◆ INFORMATION PROVIDED:
#####

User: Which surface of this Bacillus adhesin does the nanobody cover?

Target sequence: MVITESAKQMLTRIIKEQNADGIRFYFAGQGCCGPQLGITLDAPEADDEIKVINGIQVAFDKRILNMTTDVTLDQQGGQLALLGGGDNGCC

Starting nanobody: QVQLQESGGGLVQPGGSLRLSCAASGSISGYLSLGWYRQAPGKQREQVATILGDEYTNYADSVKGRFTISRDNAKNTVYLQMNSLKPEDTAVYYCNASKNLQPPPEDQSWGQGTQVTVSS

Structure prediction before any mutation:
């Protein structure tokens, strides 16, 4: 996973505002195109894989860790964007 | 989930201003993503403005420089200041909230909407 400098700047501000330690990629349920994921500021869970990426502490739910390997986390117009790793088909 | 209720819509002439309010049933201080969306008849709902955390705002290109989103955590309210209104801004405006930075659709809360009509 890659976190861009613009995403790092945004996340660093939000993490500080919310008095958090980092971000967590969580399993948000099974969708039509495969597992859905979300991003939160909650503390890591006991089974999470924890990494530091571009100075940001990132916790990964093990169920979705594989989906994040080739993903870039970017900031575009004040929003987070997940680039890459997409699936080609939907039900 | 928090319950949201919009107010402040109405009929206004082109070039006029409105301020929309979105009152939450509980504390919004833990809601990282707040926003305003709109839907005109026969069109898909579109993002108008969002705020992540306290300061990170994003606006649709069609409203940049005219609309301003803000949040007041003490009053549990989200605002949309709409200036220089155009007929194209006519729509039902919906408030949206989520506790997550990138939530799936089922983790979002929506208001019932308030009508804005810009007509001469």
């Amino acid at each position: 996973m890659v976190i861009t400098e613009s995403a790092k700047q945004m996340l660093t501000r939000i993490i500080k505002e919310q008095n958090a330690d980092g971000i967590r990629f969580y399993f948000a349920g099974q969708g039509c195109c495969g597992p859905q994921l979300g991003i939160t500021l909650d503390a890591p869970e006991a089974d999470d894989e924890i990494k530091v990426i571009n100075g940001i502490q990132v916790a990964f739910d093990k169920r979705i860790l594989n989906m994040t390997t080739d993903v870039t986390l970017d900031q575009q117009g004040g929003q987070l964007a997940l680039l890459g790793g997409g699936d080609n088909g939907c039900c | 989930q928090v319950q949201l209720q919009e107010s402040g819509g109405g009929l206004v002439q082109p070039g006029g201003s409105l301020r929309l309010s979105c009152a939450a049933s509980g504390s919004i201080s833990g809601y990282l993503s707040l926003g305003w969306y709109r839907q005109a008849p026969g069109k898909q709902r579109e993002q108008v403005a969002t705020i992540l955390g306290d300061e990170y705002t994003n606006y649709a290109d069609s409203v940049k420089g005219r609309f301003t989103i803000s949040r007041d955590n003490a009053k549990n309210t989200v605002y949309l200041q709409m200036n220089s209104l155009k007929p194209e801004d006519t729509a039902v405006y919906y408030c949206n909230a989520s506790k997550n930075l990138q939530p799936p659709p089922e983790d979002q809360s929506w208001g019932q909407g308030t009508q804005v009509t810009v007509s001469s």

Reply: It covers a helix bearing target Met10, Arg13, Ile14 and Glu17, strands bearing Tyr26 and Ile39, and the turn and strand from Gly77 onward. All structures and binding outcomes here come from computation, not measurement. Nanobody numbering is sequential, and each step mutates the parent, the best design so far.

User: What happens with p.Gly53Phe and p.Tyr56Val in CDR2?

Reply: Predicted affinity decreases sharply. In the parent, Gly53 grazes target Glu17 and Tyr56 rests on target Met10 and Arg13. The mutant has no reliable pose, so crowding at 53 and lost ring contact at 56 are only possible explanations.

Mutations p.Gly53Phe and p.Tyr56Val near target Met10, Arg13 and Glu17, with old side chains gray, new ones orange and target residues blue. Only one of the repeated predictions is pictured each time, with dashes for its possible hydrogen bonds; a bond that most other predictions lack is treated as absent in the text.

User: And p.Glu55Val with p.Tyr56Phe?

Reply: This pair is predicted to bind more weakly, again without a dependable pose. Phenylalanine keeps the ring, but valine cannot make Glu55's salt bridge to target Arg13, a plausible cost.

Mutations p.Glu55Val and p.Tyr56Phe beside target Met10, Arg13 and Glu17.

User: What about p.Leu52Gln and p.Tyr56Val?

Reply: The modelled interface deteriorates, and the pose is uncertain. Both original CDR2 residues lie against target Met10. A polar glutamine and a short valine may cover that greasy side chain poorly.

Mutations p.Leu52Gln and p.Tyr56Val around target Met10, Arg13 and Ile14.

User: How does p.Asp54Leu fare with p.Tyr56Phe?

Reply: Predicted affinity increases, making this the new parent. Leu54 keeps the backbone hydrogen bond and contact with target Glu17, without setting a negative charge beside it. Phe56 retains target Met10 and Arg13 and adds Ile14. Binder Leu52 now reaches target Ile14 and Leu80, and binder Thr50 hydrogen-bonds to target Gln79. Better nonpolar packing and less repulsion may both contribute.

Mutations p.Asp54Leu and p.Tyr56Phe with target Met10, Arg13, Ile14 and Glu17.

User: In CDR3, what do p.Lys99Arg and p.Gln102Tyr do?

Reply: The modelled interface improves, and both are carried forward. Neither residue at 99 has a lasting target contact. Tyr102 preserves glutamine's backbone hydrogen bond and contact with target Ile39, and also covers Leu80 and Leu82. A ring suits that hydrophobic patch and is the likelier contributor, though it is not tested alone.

#####

◆ WHAT IS NEEDED: What is needed is every line from the start of the entries through the line containing "Structure prediction before", returned word for word and nothing else.

◆ SOLUTION TO THIS PROBLEM:
User: Which surface of this Bacillus adhesin does the nanobody cover?

Target sequence: MVITESAKQMLTRIIKEQNADGIRFYFAGQGCCGPQLGITLDAPEADDEIKVINGIQVAFDKRILNMTTDVTLDQQGGQLALLGGGDNGCC

Starting nanobody: QVQLQESGGGLVQPGGSLRLSCAASGSISGYLSLGWYRQAPGKQREQVATILGDEYTNYADSVKGRFTISRDNAKNTVYLQMNSLKPEDTAVYYCNASKNLQPPPEDQSWGQGTQVTVSS

Structure prediction before any mutation:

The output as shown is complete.